**WORK TO BE COMPLETED:** Output exactly the first line of the listing and each line after it, through the line that contains "Structure prediction before"; add nothing else.

**DATA TO PROCESS:**
______
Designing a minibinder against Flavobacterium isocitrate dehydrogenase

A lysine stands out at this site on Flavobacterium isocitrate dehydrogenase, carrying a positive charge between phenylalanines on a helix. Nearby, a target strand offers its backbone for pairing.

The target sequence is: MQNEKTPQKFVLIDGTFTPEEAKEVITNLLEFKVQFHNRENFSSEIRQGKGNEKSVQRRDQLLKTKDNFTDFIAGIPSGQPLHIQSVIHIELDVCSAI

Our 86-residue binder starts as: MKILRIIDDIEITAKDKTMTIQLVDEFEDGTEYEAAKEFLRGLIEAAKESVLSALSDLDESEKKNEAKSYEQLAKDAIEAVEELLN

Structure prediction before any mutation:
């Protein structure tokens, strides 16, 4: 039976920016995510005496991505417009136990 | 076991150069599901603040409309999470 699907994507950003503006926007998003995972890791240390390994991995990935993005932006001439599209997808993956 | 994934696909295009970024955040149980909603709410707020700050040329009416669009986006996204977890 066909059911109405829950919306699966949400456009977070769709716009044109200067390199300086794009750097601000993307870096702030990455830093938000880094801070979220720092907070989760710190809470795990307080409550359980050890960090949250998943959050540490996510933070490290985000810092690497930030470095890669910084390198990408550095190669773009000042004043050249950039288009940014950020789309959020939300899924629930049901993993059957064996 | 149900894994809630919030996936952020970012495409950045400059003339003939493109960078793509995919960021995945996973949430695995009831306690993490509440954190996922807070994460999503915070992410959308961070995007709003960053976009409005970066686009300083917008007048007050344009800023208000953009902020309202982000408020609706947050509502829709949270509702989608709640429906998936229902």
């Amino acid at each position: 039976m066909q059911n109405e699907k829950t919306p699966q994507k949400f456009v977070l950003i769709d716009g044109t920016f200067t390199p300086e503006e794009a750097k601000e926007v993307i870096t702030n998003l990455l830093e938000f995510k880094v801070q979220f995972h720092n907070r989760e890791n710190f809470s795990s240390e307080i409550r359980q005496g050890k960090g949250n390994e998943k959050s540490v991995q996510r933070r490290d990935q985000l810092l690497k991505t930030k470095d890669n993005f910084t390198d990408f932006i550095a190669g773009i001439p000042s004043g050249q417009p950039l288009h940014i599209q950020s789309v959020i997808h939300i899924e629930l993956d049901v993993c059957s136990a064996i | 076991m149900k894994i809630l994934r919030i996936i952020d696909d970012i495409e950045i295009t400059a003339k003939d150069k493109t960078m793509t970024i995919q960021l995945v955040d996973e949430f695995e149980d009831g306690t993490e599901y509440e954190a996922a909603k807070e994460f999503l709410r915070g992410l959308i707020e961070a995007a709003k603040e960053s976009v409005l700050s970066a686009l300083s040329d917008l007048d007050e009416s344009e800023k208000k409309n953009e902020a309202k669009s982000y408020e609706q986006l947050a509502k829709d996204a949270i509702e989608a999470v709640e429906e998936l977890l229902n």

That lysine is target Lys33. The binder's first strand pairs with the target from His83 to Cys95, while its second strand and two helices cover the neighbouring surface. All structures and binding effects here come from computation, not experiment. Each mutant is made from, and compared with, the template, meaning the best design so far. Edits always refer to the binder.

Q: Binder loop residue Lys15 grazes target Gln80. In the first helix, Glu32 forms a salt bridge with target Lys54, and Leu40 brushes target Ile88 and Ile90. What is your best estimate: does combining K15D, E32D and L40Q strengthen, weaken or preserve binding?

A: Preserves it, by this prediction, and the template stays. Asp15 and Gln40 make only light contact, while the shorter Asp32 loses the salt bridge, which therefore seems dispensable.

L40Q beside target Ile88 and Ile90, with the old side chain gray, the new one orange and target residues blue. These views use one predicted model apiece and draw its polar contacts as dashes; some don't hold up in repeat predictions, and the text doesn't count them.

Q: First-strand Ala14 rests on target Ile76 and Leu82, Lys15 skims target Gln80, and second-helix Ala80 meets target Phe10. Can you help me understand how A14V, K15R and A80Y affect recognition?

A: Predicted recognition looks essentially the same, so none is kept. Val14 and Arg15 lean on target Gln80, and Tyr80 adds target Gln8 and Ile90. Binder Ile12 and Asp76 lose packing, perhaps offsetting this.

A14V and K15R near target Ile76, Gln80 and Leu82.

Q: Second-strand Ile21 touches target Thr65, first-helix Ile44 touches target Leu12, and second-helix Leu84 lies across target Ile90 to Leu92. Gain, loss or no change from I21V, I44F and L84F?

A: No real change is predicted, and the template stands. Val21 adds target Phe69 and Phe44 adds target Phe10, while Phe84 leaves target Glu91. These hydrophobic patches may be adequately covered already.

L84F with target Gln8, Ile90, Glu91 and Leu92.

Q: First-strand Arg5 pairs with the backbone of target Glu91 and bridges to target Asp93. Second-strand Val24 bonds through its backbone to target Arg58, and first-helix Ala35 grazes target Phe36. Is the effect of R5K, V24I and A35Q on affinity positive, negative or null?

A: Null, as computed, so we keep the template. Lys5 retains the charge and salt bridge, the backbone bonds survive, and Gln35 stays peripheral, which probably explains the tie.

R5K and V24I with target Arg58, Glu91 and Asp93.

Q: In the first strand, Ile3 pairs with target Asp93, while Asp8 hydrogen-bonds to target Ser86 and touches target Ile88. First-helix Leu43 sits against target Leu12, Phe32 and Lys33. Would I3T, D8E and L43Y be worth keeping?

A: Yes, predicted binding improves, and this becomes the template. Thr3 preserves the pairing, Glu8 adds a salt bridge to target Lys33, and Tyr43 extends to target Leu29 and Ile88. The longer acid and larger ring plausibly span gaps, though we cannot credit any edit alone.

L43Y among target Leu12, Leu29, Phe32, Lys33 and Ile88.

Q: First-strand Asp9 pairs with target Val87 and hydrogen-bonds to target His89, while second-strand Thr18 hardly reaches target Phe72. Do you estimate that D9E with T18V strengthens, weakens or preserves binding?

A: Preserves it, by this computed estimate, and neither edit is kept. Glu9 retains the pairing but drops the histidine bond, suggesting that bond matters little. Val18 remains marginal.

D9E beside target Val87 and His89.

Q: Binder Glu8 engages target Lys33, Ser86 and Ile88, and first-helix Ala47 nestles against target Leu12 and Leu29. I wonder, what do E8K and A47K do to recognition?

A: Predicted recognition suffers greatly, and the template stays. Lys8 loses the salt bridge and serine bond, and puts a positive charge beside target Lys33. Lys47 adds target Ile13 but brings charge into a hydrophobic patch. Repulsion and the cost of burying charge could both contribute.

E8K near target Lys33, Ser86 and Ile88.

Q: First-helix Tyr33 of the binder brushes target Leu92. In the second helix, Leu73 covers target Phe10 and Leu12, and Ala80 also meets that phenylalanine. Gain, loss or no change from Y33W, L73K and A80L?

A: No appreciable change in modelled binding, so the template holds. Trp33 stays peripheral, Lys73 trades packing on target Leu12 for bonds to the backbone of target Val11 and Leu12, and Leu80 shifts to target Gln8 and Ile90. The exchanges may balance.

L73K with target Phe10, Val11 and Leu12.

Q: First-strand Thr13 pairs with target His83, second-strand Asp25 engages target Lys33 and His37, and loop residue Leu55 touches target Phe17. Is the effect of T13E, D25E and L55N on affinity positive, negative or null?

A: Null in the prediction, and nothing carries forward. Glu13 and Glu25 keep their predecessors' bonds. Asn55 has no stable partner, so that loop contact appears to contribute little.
______
**ANSWER TO THE EXERCISE:**
Designing a minibinder against Flavobacterium isocitrate dehydrogenase

A lysine stands out at this site on Flavobacterium isocitrate dehydrogenase, carrying a positive charge between phenylalanines on a helix. Nearby, a target strand offers its backbone for pairing.

The target sequence is: MQNEKTPQKFVLIDGTFTPEEAKEVITNLLEFKVQFHNRENFSSEIRQGKGNEKSVQRRDQLLKTKDNFTDFIAGIPSGQPLHIQSVIHIELDVCSAI

Our 86-residue binder starts as: MKILRIIDDIEITAKDKTMTIQLVDEFEDGTEYEAAKEFLRGLIEAAKESVLSALSDLDESEKKNEAKSYEQLAKDAIEAVEELLN

Structure prediction before any mutation:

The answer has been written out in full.